RETINAL CELL MAP COULD ADVANCE PRECISE THERAPIES FOR BLINDING DISEASES.
The following five paragraphs are an excerpt from NIH News Release:
NIH discovery sheds light on tissue targeted by age-related macular degeneration and other diseases.
“Researchers have identified distinct differences among the cells comprising a tissue in the retina that is vital to human visual perception. Scientists from the National Eye Institute (NEI) discovered five subpopulations of retinal pigment epithelium (RPE)—a layer of tissue that nourishes and supports the retina’s light-sensing photoreceptors. Using artificial intelligence, the researchers analyzed images of RPE at single-cell resolution to create a reference map that locates each subpopulation within the eye. A report on the research was published in Proceedings of the National Academy of Sciences.
Michael F. Chiang, M.D., director of the NEI, part of the National Institutes of Health said:
“These results provide a first-of-its-kind framework for understanding different RPE cell subpopulations and their vulnerability to retinal diseases, and for developing targeted therapies to treat them,” said Michael F. Chiang, M.D., director of the NEI, part of the National Institutes of Health.
Kapil Bharti, Ph.D., the study’s lead investigator directing the NEI Ocular and Stem Cell Translational Research Section:
“The findings will help us develop more precise cell and gene therapies for specific degenerative eye diseases,” said the study’s lead investigator, Kapil Bharti, Ph.D., who directs the NEI Ocular and Stem Cell Translational Research Section.
Vision begins when light hits the rod and cone photoreceptors that line the retina in the back of the eye.
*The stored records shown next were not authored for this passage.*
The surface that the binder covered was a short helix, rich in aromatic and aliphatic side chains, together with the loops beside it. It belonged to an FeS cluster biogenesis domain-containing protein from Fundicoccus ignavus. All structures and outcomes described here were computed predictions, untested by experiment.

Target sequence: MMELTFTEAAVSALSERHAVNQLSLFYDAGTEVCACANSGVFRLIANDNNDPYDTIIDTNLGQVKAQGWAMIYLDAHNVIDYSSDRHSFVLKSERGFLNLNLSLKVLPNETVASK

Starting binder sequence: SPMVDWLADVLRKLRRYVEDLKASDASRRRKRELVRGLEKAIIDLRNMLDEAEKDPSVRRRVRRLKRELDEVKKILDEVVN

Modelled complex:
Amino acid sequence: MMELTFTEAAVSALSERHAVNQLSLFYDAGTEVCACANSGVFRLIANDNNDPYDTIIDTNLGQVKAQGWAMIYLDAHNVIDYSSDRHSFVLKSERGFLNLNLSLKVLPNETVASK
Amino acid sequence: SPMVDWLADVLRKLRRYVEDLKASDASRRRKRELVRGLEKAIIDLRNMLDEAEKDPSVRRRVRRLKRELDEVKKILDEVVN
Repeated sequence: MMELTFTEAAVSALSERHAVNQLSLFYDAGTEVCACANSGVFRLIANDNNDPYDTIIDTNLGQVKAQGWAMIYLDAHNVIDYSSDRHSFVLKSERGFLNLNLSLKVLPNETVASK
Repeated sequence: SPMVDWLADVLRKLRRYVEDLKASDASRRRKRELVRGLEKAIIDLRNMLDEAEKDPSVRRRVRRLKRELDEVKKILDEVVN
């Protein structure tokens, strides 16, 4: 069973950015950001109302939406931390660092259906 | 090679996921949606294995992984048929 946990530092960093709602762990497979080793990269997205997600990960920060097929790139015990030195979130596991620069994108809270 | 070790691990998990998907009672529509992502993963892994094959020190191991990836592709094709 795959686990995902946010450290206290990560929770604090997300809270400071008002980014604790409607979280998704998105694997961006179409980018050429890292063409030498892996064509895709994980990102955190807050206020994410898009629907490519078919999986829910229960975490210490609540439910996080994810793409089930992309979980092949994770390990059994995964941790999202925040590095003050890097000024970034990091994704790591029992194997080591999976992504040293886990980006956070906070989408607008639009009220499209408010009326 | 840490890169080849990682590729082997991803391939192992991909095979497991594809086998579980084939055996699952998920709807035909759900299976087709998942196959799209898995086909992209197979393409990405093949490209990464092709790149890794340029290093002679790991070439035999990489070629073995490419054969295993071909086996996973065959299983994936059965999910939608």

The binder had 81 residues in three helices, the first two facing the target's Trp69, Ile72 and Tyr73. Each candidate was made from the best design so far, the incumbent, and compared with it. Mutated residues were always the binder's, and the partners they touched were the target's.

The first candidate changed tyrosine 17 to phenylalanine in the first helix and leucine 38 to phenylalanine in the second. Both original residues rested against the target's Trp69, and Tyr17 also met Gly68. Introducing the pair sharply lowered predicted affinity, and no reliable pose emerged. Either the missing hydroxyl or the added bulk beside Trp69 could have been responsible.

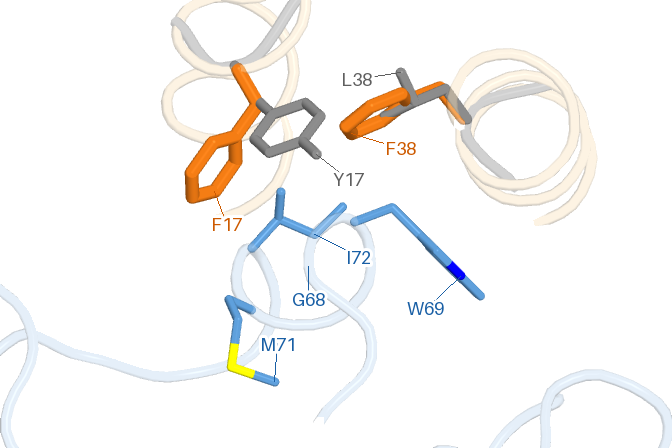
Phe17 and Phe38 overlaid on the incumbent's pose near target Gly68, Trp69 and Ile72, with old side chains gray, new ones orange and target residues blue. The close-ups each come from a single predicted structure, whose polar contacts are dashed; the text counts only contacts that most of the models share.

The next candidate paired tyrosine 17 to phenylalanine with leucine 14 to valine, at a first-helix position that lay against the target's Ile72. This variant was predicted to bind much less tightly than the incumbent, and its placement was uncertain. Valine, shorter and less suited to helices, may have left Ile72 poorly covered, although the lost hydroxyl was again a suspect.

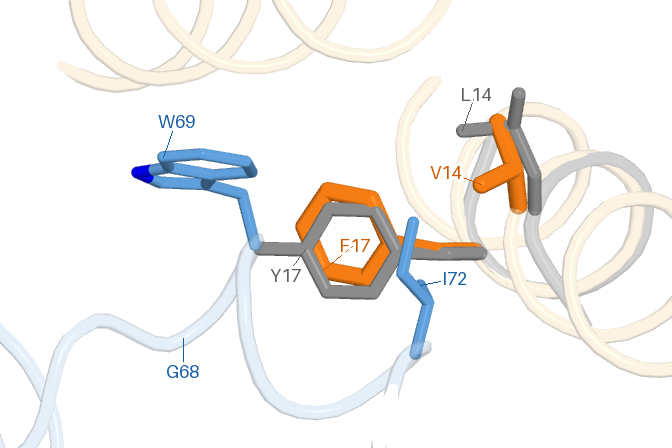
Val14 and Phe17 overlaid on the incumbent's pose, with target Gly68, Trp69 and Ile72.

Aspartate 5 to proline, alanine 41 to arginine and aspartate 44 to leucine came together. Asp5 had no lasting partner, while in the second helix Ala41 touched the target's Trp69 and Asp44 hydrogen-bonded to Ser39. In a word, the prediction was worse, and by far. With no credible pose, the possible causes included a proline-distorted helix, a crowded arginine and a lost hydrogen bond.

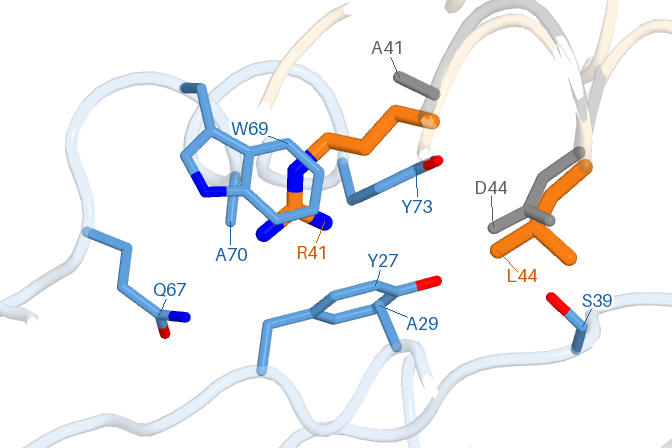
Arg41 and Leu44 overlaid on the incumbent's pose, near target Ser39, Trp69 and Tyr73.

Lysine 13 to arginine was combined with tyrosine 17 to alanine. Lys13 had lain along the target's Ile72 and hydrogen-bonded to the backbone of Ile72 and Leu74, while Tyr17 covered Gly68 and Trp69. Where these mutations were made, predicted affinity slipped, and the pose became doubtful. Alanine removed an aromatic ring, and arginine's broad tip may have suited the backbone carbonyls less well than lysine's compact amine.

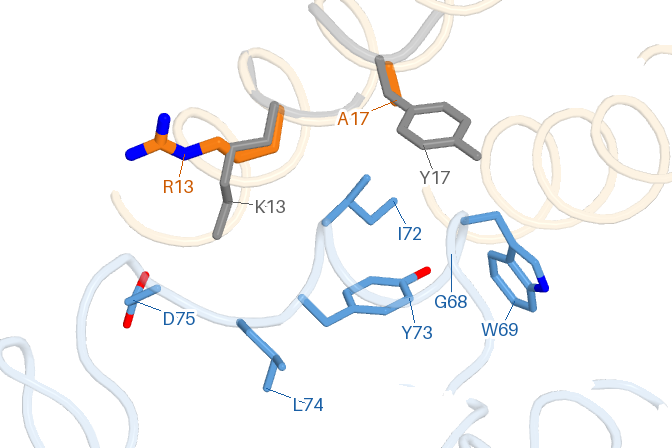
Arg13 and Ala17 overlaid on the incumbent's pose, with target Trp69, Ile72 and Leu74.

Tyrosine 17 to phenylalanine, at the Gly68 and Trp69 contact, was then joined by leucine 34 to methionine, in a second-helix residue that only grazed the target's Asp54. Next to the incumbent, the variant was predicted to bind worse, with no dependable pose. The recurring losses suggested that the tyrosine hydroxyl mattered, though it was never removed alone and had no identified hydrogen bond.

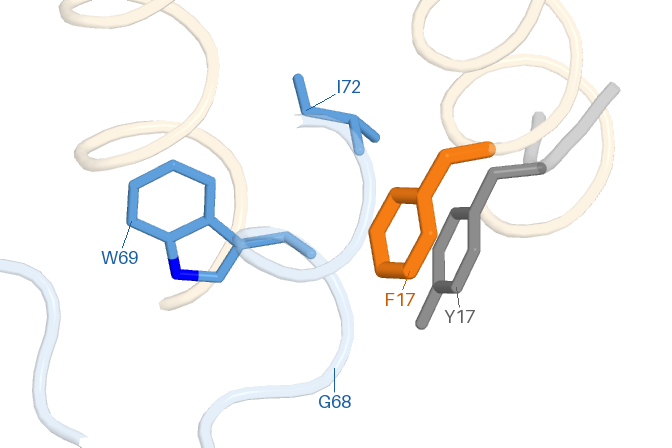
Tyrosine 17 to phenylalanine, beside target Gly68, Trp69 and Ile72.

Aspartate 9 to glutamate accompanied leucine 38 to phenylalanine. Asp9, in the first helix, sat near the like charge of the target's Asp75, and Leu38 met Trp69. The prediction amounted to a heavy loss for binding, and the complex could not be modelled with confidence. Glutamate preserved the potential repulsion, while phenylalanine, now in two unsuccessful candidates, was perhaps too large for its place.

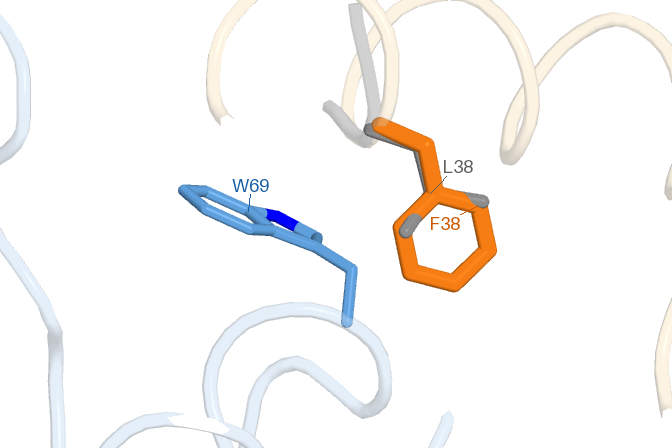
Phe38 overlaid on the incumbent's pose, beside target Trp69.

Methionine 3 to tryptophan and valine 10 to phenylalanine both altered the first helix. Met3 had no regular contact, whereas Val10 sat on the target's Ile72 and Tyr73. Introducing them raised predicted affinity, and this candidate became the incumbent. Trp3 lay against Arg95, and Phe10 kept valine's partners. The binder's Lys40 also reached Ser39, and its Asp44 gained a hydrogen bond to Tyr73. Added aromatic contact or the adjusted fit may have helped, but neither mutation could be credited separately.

Once activated, photoreceptors send signals through a complex network of other retinal neurons that converge at the optic nerve before traveling to various centers in the brain. The RPE sits beneath the photoreceptors as a monolayer, one cell deep.
Age and disease can cause metabolic changes in RPE cells that can lead to photoreceptor degeneration. The impact on vision from these RPE changes varies dramatically by severity and where the RPE cells reside within the retina. For example, late-onset retinal degeneration (L-ORD) affects mostly peripheral retina and, therefore, peripheral vision. Age-related macular degeneration (AMD), a leading cause of vision loss, primarily affects RPE cells in the macula, which is crucial for central vision.